Records Block Start

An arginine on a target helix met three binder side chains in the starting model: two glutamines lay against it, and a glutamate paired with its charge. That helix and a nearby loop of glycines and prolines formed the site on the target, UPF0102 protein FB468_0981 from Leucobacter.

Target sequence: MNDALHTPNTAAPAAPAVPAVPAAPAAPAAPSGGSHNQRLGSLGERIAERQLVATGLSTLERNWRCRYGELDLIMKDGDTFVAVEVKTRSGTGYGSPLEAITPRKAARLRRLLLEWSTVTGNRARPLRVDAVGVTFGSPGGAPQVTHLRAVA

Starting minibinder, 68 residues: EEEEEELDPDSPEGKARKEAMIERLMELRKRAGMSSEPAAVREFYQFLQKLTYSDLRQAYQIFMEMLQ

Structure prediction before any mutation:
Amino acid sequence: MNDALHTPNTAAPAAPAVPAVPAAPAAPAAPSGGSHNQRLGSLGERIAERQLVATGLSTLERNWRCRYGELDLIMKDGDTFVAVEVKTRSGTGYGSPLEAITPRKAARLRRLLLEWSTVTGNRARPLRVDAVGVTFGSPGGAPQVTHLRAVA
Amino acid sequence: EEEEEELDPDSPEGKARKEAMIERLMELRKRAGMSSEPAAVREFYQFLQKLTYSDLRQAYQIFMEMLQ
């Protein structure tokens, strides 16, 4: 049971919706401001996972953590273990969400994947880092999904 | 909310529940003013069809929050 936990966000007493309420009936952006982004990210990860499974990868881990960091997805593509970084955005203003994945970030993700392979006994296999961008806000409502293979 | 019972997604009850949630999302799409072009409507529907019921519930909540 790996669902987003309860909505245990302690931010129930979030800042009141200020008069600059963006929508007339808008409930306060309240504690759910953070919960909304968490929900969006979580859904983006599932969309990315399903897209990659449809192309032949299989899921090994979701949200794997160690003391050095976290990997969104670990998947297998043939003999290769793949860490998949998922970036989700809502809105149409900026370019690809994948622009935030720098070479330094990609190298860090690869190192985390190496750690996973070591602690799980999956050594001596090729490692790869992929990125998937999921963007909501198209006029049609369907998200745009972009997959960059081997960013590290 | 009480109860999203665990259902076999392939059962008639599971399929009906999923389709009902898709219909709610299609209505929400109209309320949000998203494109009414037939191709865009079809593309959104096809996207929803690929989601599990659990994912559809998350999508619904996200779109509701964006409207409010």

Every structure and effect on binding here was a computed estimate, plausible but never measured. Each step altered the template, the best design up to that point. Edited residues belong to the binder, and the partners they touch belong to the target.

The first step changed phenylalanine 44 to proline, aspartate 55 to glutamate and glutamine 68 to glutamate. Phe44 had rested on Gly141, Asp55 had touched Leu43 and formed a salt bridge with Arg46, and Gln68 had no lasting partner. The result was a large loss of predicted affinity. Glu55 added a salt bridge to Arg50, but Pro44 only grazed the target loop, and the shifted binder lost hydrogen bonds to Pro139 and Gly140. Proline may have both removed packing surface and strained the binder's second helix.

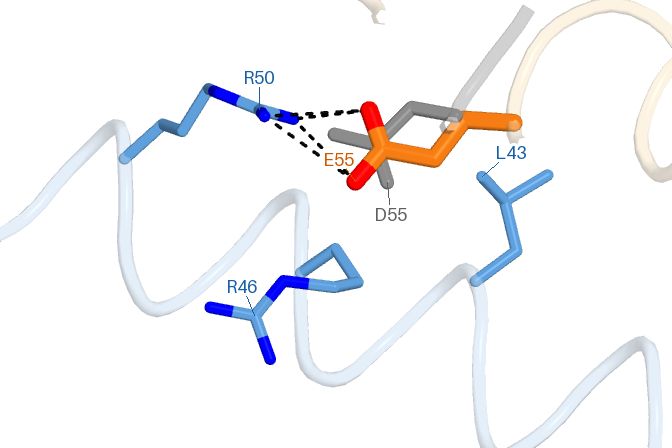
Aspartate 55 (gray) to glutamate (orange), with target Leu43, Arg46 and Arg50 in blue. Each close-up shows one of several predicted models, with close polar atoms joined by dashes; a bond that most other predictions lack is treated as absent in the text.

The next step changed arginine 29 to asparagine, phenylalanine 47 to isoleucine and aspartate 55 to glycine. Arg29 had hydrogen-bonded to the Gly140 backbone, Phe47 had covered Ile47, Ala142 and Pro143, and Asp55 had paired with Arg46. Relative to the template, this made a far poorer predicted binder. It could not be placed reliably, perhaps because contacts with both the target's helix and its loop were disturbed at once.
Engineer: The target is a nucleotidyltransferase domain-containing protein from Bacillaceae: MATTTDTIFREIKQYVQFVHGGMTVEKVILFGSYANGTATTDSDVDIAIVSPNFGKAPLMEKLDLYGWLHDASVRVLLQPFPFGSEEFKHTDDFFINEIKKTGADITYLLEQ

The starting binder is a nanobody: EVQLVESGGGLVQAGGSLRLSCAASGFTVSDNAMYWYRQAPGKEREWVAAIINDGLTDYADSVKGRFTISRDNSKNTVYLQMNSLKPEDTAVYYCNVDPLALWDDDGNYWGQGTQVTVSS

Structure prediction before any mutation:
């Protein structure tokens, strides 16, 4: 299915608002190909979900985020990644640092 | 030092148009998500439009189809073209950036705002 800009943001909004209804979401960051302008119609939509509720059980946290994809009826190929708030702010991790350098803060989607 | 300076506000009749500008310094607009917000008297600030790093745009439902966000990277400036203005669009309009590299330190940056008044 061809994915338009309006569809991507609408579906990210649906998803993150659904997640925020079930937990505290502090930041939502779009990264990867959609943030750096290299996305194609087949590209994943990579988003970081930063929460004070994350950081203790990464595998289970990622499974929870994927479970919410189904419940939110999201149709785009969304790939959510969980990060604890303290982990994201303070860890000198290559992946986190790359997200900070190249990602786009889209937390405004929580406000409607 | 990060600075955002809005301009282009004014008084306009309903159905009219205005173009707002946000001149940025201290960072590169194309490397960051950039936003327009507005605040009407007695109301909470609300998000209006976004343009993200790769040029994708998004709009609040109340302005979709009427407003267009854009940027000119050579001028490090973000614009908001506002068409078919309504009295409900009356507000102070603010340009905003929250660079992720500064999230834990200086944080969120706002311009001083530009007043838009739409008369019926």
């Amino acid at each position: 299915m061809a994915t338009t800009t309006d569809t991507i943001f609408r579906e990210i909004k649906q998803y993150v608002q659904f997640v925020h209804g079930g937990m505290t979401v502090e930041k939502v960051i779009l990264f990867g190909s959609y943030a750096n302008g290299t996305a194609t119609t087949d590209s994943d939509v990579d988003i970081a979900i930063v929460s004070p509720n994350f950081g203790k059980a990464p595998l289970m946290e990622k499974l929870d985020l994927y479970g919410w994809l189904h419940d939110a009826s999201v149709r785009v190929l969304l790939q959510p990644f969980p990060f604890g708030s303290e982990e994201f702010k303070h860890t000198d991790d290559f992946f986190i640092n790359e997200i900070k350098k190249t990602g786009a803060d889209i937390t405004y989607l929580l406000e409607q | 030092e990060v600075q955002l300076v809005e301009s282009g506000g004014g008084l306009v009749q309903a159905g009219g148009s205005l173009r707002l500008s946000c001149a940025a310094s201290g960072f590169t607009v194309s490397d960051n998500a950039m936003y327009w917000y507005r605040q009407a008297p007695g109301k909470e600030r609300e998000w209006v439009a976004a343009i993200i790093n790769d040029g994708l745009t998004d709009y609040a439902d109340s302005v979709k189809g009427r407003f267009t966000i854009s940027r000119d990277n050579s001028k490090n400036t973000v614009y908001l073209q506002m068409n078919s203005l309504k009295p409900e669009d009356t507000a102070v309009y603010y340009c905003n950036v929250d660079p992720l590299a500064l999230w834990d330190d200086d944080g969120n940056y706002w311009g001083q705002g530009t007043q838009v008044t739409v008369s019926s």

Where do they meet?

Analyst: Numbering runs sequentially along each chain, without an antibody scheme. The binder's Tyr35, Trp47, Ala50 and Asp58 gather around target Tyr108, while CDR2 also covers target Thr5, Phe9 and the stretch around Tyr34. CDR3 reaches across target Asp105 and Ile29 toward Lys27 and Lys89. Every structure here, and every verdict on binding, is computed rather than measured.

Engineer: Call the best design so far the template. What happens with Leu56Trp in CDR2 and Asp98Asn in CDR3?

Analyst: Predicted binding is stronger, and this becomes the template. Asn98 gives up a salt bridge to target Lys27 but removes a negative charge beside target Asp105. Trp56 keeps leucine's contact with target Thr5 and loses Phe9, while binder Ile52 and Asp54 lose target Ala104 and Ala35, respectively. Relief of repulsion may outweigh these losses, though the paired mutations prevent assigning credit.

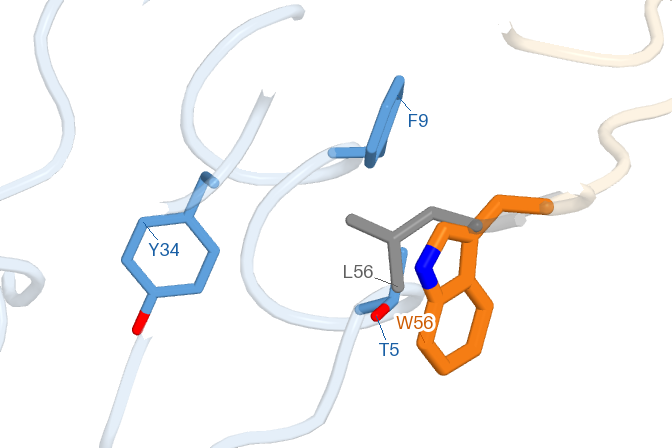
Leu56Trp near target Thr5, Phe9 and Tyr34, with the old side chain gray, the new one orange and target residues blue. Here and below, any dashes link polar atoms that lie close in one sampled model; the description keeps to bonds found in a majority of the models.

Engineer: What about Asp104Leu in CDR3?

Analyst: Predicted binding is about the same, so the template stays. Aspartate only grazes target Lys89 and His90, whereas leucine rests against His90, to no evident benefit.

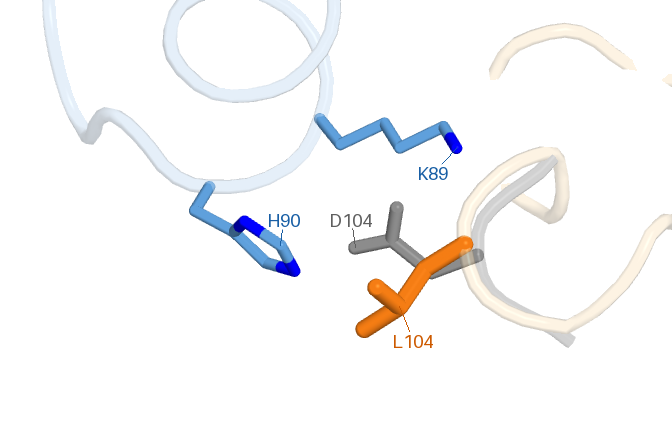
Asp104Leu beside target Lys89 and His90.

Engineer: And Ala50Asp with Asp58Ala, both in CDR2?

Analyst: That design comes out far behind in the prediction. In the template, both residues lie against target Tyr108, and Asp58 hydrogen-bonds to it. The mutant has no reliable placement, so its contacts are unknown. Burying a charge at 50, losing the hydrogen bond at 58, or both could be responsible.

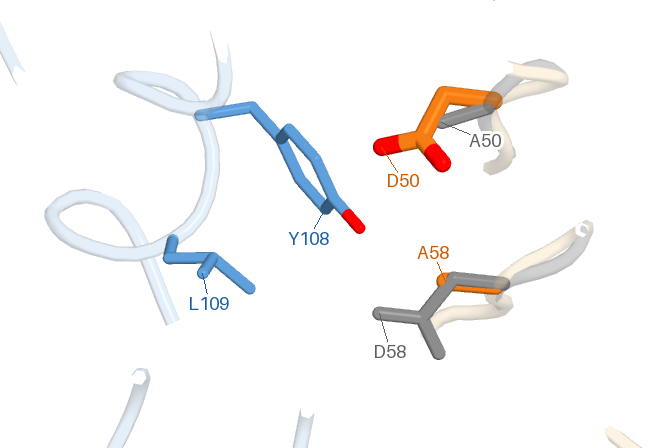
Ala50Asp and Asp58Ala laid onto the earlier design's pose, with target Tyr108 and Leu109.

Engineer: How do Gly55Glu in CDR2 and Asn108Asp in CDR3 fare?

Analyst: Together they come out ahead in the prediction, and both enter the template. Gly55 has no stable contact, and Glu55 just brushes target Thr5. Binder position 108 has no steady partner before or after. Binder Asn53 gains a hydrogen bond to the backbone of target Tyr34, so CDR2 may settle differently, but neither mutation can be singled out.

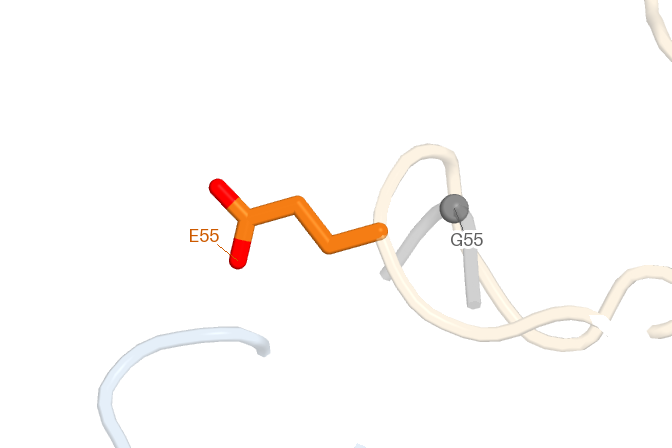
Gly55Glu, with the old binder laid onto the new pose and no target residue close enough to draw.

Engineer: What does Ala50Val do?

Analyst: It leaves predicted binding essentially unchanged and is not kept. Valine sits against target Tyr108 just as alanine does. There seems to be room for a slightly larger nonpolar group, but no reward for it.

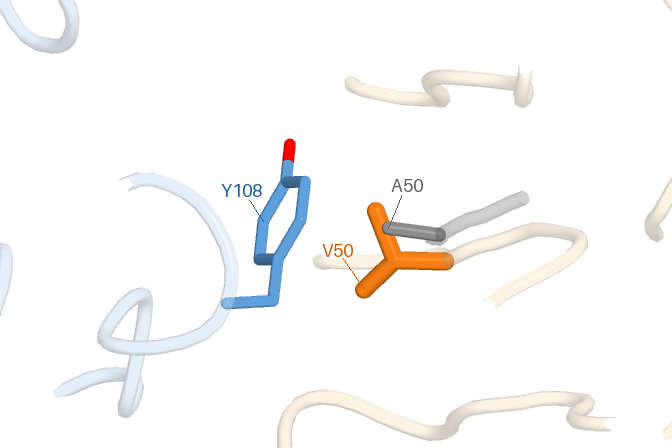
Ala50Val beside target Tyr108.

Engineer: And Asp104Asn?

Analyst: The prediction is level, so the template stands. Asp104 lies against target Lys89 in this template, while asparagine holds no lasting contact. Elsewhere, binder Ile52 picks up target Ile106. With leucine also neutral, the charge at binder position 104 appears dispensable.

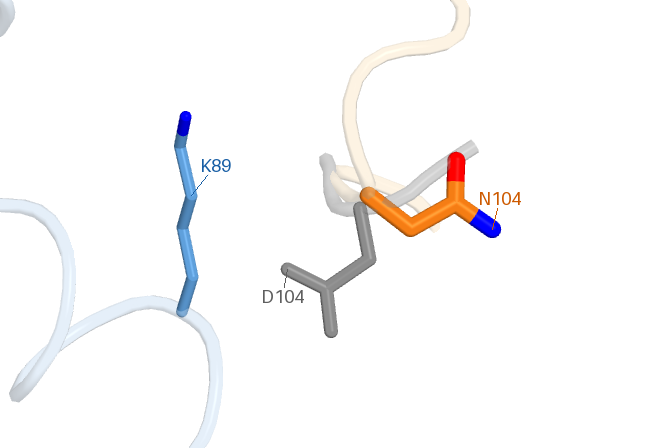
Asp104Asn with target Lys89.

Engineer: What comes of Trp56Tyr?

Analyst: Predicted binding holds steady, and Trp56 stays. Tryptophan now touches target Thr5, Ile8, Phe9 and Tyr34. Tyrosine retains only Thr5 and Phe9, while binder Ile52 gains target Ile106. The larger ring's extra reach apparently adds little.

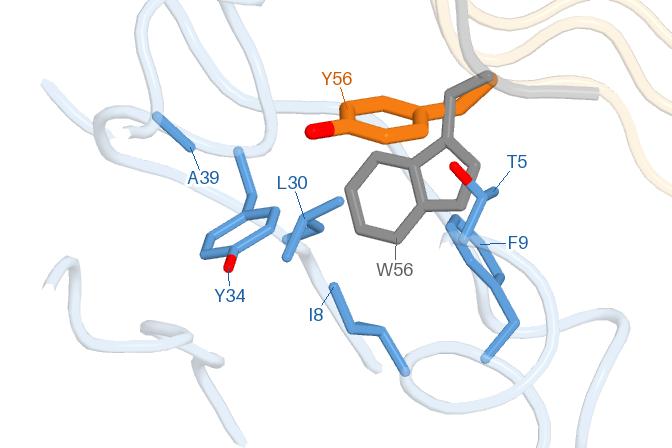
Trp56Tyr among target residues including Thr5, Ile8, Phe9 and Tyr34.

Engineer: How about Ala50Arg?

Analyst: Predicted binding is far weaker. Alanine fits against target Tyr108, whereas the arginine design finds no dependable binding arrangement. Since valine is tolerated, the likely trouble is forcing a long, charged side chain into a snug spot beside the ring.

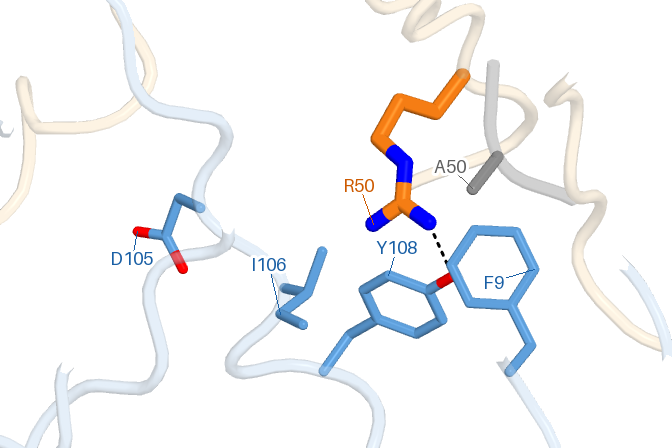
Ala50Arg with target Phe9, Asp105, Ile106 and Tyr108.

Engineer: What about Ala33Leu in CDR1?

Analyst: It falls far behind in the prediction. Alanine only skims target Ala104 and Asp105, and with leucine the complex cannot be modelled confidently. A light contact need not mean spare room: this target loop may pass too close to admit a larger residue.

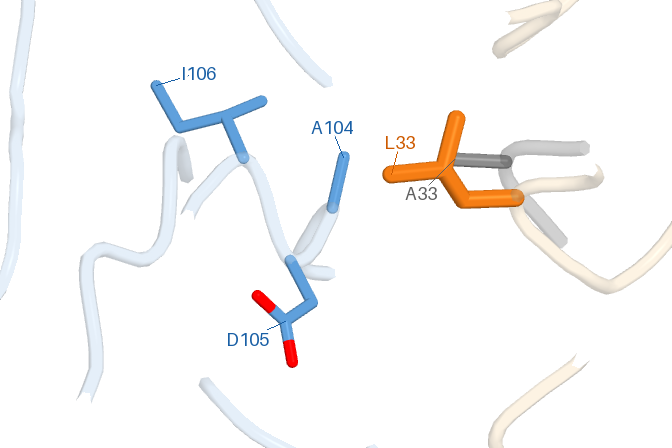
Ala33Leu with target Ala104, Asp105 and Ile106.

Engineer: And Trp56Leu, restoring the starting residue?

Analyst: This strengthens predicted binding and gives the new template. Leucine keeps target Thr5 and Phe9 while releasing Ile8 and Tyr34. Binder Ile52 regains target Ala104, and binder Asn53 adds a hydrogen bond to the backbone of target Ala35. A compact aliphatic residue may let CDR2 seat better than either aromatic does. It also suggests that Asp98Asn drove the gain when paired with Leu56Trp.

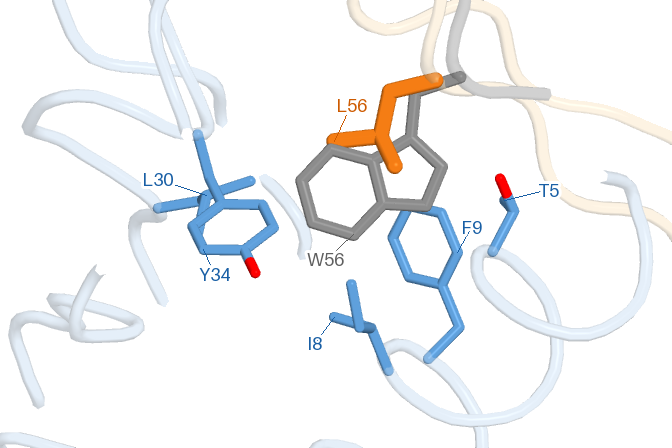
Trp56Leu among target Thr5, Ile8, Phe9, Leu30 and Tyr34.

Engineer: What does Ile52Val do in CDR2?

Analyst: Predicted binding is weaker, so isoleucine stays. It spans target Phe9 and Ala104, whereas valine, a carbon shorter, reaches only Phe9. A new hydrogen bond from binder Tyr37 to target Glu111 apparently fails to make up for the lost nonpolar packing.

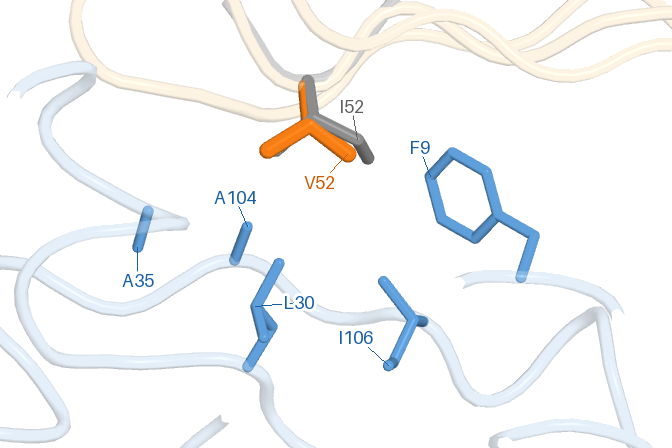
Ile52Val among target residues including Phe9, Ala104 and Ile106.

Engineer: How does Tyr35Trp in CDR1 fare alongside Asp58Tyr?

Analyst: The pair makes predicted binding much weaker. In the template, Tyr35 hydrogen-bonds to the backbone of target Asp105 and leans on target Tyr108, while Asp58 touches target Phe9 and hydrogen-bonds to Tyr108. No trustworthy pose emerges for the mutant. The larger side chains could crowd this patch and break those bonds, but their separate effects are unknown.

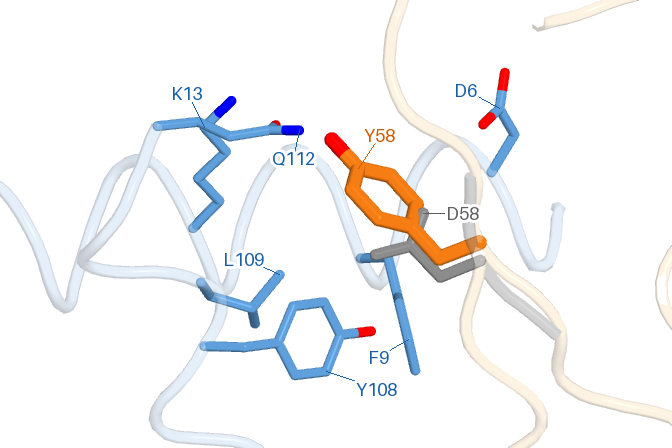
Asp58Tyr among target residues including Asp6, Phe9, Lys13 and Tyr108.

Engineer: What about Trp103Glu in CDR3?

Records Block End

Task objective
Report every line containing the word "computed" from the listing above.

Answer to this exercise
Every structure and effect on binding here was a computed estimate, plausible but never measured. Each step altered the template, the best design up to that point. Edited residues belong to the binder, and the partners they touch belong to the target.
Analyst: Numbering runs sequentially along each chain, without an antibody scheme. The binder's Tyr35, Trp47, Ala50 and Asp58 gather around target Tyr108, while CDR2 also covers target Thr5, Phe9 and the stretch around Tyr34. CDR3 reaches across target Asp105 and Ile29 toward Lys27 and Lys89. Every structure here, and every verdict on binding, is computed rather than measured.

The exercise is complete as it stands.